*** Block opens ***
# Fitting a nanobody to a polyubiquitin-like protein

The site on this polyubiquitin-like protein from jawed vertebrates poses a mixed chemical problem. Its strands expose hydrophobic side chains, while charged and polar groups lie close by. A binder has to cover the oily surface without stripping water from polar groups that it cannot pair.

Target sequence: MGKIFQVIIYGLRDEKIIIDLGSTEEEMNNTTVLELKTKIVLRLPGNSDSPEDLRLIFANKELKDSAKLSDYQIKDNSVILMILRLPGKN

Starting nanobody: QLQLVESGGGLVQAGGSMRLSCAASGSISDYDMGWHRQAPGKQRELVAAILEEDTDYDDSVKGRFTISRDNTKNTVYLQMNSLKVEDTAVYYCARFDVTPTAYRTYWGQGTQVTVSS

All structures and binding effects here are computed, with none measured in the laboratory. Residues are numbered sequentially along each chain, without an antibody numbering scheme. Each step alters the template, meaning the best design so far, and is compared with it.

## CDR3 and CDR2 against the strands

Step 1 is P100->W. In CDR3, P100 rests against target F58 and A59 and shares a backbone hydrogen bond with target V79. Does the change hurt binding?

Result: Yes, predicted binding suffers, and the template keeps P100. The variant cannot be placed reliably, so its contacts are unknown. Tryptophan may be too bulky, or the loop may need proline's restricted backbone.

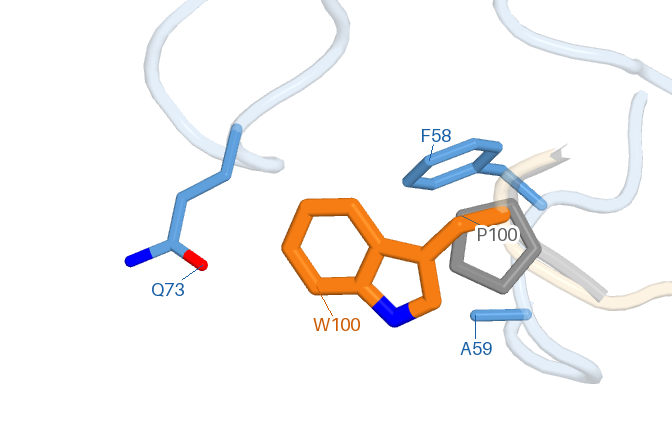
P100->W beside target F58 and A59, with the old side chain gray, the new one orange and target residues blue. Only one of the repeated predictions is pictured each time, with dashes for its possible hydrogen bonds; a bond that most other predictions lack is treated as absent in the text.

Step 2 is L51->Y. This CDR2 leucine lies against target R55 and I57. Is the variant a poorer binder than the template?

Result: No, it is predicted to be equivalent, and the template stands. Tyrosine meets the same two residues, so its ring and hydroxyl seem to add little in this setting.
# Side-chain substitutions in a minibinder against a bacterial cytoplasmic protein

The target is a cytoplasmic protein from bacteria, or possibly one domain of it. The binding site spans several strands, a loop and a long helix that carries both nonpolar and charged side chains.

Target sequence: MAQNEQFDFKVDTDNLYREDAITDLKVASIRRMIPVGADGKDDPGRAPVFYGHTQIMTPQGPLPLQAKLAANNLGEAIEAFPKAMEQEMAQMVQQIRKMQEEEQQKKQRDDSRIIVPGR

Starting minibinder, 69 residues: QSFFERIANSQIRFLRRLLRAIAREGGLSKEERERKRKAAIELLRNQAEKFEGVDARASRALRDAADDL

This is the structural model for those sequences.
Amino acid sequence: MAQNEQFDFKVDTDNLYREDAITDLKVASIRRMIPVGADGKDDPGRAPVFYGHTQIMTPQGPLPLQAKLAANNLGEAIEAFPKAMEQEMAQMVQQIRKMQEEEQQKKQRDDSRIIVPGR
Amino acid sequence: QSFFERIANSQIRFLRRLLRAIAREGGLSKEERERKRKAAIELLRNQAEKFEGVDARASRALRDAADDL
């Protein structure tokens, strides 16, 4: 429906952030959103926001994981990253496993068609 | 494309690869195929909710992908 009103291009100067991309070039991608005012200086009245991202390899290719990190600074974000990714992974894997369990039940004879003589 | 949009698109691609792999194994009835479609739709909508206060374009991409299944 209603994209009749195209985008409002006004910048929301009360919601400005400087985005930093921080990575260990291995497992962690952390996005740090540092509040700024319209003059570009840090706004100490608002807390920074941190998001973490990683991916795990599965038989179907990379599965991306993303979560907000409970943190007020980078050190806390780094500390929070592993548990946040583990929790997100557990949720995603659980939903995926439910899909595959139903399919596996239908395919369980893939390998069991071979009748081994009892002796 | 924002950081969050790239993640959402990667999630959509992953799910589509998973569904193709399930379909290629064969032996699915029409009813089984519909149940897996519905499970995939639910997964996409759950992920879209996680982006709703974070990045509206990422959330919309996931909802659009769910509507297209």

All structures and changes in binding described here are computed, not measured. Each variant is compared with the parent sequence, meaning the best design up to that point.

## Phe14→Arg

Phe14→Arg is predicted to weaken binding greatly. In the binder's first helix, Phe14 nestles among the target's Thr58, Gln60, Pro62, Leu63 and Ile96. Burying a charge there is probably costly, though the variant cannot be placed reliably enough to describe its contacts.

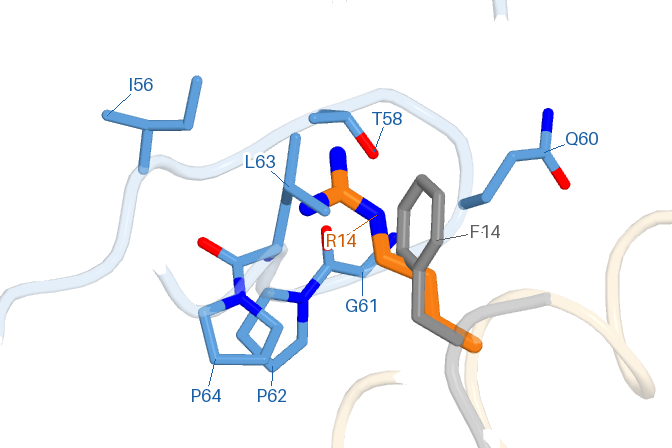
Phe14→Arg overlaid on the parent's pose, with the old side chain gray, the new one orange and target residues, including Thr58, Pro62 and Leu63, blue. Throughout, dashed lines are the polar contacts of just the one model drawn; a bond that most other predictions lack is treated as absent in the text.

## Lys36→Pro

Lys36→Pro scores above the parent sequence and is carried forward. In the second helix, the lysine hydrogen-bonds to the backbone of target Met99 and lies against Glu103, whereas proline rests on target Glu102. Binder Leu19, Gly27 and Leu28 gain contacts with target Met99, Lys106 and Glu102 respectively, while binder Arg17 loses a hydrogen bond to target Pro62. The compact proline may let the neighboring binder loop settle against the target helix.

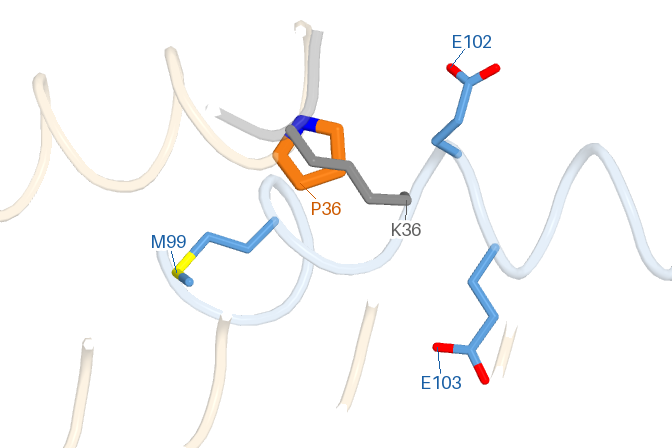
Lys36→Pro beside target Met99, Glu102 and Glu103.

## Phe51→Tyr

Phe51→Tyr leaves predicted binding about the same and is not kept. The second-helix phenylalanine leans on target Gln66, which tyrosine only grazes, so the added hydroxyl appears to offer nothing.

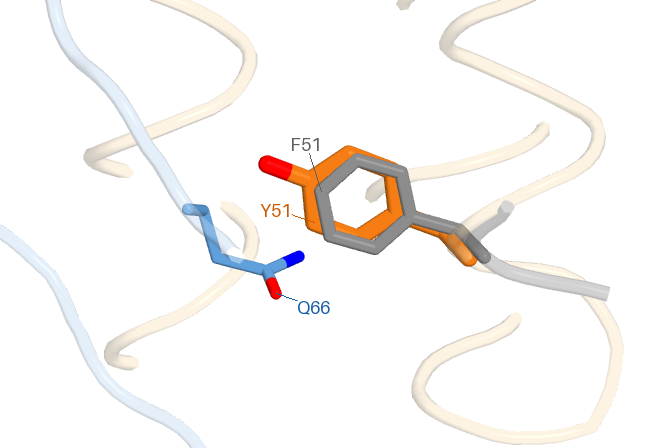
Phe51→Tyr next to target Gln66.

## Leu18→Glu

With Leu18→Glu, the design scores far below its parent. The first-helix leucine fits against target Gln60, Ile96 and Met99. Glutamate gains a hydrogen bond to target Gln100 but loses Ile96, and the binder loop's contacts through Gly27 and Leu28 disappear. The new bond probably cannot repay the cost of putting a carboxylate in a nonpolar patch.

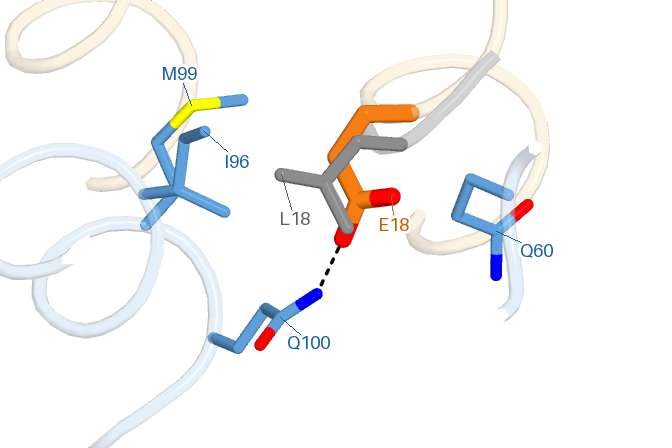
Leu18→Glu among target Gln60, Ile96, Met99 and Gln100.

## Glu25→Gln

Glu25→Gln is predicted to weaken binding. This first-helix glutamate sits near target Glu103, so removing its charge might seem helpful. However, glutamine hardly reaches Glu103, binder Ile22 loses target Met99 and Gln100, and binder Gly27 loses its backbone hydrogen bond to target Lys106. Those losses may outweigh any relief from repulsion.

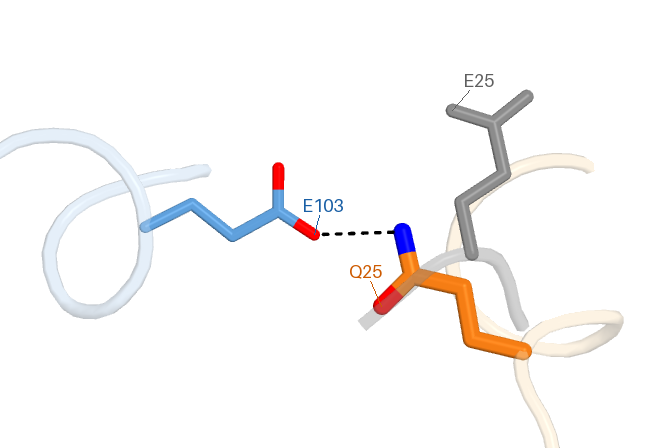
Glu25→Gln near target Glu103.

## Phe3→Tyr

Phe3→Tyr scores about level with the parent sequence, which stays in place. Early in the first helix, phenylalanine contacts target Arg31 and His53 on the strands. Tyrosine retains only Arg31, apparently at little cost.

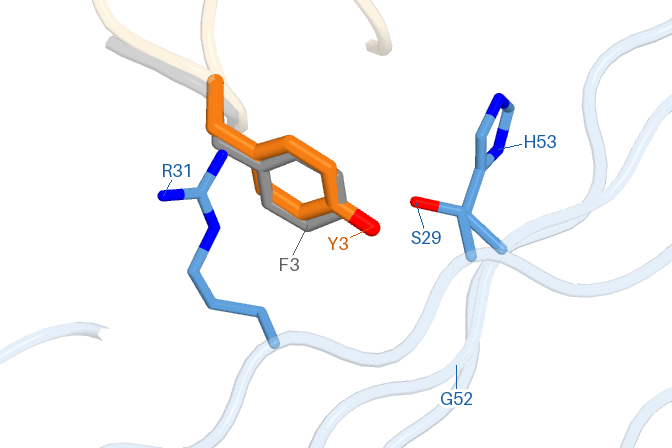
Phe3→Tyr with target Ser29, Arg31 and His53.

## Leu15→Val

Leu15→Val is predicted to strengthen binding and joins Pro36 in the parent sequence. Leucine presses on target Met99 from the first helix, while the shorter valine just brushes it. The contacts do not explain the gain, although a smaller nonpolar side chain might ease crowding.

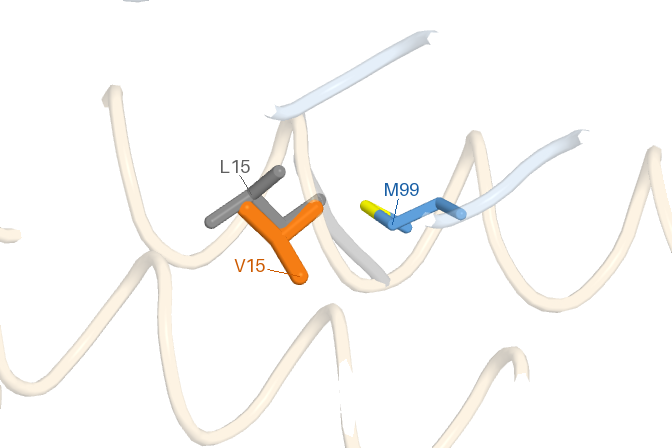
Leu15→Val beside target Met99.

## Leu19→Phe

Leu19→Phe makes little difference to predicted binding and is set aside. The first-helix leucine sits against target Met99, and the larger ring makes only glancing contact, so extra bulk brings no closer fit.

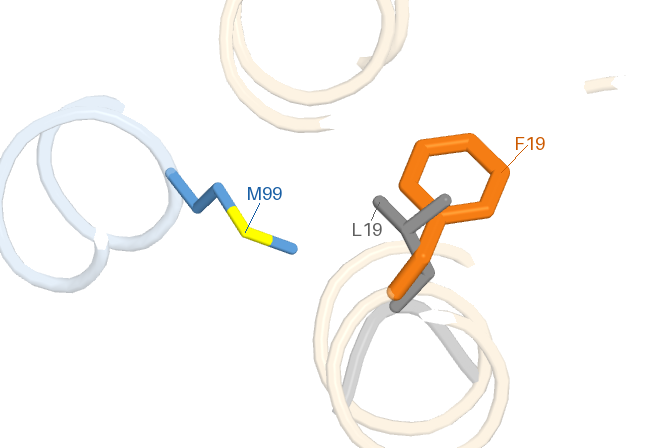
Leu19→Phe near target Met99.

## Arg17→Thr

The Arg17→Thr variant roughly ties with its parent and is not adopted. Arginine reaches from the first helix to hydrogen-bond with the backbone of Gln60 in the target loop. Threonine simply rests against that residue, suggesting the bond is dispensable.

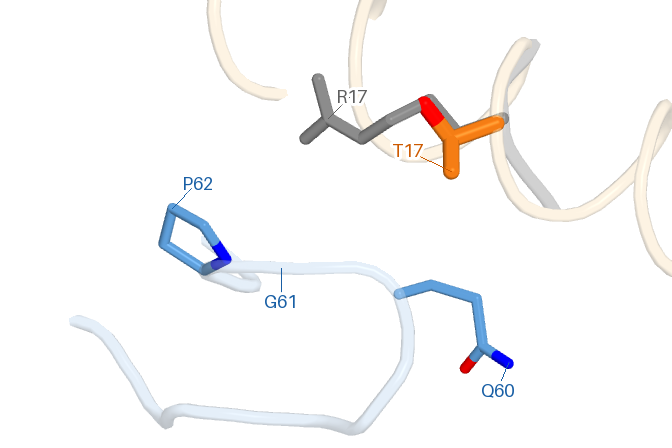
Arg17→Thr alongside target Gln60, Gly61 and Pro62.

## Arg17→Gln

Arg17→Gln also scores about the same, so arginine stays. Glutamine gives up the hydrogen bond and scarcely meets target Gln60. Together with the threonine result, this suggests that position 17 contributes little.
*** Block closes ***
▸ Work to be completed:
Put each line of the listing above into the copy exactly, dropping the pictures.

▸ Answer below:
# Fitting a nanobody to a polyubiquitin-like protein

The site on this polyubiquitin-like protein from jawed vertebrates poses a mixed chemical problem. Its strands expose hydrophobic side chains, while charged and polar groups lie close by. A binder has to cover the oily surface without stripping water from polar groups that it cannot pair.

Target sequence: MGKIFQVIIYGLRDEKIIIDLGSTEEEMNNTTVLELKTKIVLRLPGNSDSPEDLRLIFANKELKDSAKLSDYQIKDNSVILMILRLPGKN

Starting nanobody: QLQLVESGGGLVQAGGSMRLSCAASGSISDYDMGWHRQAPGKQRELVAAILEEDTDYDDSVKGRFTISRDNTKNTVYLQMNSLKVEDTAVYYCARFDVTPTAYRTYWGQGTQVTVSS

All structures and binding effects here are computed, with none measured in the laboratory. Residues are numbered sequentially along each chain, without an antibody numbering scheme. Each step alters the template, meaning the best design so far, and is compared with it.

## CDR3 and CDR2 against the strands

Step 1 is P100->W. In CDR3, P100 rests against target F58 and A59 and shares a backbone hydrogen bond with target V79. Does the change hurt binding?

Result: Yes, predicted binding suffers, and the template keeps P100. The variant cannot be placed reliably, so its contacts are unknown. Tryptophan may be too bulky, or the loop may need proline's restricted backbone.

P100->W beside target F58 and A59, with the old side chain gray, the new one orange and target residues blue. Only one of the repeated predictions is pictured each time, with dashes for its possible hydrogen bonds; a bond that most other predictions lack is treated as absent in the text.

Step 2 is L51->Y. This CDR2 leucine lies against target R55 and I57. Is the variant a poorer binder than the template?

Result: No, it is predicted to be equivalent, and the template stands. Tyrosine meets the same two residues, so its ring and hydroxyl seem to add little in this setting.
# Side-chain substitutions in a minibinder against a bacterial cytoplasmic protein

The target is a cytoplasmic protein from bacteria, or possibly one domain of it. The binding site spans several strands, a loop and a long helix that carries both nonpolar and charged side chains.

Target sequence: MAQNEQFDFKVDTDNLYREDAITDLKVASIRRMIPVGADGKDDPGRAPVFYGHTQIMTPQGPLPLQAKLAANNLGEAIEAFPKAMEQEMAQMVQQIRKMQEEEQQKKQRDDSRIIVPGR

Starting minibinder, 69 residues: QSFFERIANSQIRFLRRLLRAIAREGGLSKEERERKRKAAIELLRNQAEKFEGVDARASRALRDAADDL

This is the structural model for those sequences.
Amino acid sequence: MAQNEQFDFKVDTDNLYREDAITDLKVASIRRMIPVGADGKDDPGRAPVFYGHTQIMTPQGPLPLQAKLAANNLGEAIEAFPKAMEQEMAQMVQQIRKMQEEEQQKKQRDDSRIIVPGR
Amino acid sequence: QSFFERIANSQIRFLRRLLRAIAREGGLSKEERERKRKAAIELLRNQAEKFEGVDARASRALRDAADDL
């Protein structure tokens, strides 16, 4: 429906952030959103926001994981990253496993068609 | 494309690869195929909710992908 009103291009100067991309070039991608005012200086009245991202390899290719990190600074974000990714992974894997369990039940004879003589 | 949009698109691609792999194994009835479609739709909508206060374009991409299944 209603994209009749195209985008409002006004910048929301009360919601400005400087985005930093921080990575260990291995497992962690952390996005740090540092509040700024319209003059570009840090706004100490608002807390920074941190998001973490990683991916795990599965038989179907990379599965991306993303979560907000409970943190007020980078050190806390780094500390929070592993548990946040583990929790997100557990949720995603659980939903995926439910899909595959139903399919596996239908395919369980893939390998069991071979009748081994009892002796 | 924002950081969050790239993640959402990667999630959509992953799910589509998973569904193709399930379909290629064969032996699915029409009813089984519909149940897996519905499970995939639910997964996409759950992920879209996680982006709703974070990045509206990422959330919309996931909802659009769910509507297209």

All structures and changes in binding described here are computed, not measured. Each variant is compared with the parent sequence, meaning the best design up to that point.

## Phe14→Arg

Phe14→Arg is predicted to weaken binding greatly. In the binder's first helix, Phe14 nestles among the target's Thr58, Gln60, Pro62, Leu63 and Ile96. Burying a charge there is probably costly, though the variant cannot be placed reliably enough to describe its contacts.

Phe14→Arg overlaid on the parent's pose, with the old side chain gray, the new one orange and target residues, including Thr58, Pro62 and Leu63, blue. Throughout, dashed lines are the polar contacts of just the one model drawn; a bond that most other predictions lack is treated as absent in the text.

## Lys36→Pro

Lys36→Pro scores above the parent sequence and is carried forward. In the second helix, the lysine hydrogen-bonds to the backbone of target Met99 and lies against Glu103, whereas proline rests on target Glu102. Binder Leu19, Gly27 and Leu28 gain contacts with target Met99, Lys106 and Glu102 respectively, while binder Arg17 loses a hydrogen bond to target Pro62. The compact proline may let the neighboring binder loop settle against the target helix.

Lys36→Pro beside target Met99, Glu102 and Glu103.

## Phe51→Tyr

Phe51→Tyr leaves predicted binding about the same and is not kept. The second-helix phenylalanine leans on target Gln66, which tyrosine only grazes, so the added hydroxyl appears to offer nothing.

Phe51→Tyr next to target Gln66.

## Leu18→Glu

With Leu18→Glu, the design scores far below its parent. The first-helix leucine fits against target Gln60, Ile96 and Met99. Glutamate gains a hydrogen bond to target Gln100 but loses Ile96, and the binder loop's contacts through Gly27 and Leu28 disappear. The new bond probably cannot repay the cost of putting a carboxylate in a nonpolar patch.

Leu18→Glu among target Gln60, Ile96, Met99 and Gln100.

## Glu25→Gln

Glu25→Gln is predicted to weaken binding. This first-helix glutamate sits near target Glu103, so removing its charge might seem helpful. However, glutamine hardly reaches Glu103, binder Ile22 loses target Met99 and Gln100, and binder Gly27 loses its backbone hydrogen bond to target Lys106. Those losses may outweigh any relief from repulsion.

Glu25→Gln near target Glu103.

## Phe3→Tyr

Phe3→Tyr scores about level with the parent sequence, which stays in place. Early in the first helix, phenylalanine contacts target Arg31 and His53 on the strands. Tyrosine retains only Arg31, apparently at little cost.

Phe3→Tyr with target Ser29, Arg31 and His53.

## Leu15→Val

Leu15→Val is predicted to strengthen binding and joins Pro36 in the parent sequence. Leucine presses on target Met99 from the first helix, while the shorter valine just brushes it. The contacts do not explain the gain, although a smaller nonpolar side chain might ease crowding.

Leu15→Val beside target Met99.

## Leu19→Phe

Leu19→Phe makes little difference to predicted binding and is set aside. The first-helix leucine sits against target Met99, and the larger ring makes only glancing contact, so extra bulk brings no closer fit.

Leu19→Phe near target Met99.

## Arg17→Thr

The Arg17→Thr variant roughly ties with its parent and is not adopted. Arginine reaches from the first helix to hydrogen-bond with the backbone of Gln60 in the target loop. Threonine simply rests against that residue, suggesting the bond is dispensable.

Arg17→Thr alongside target Gln60, Gly61 and Pro62.

## Arg17→Gln

Arg17→Gln also scores about the same, so arginine stays. Glutamine gives up the hydrogen bond and scarcely meets target Gln60. Together with the threonine result, this suggests that position 17 contributes little.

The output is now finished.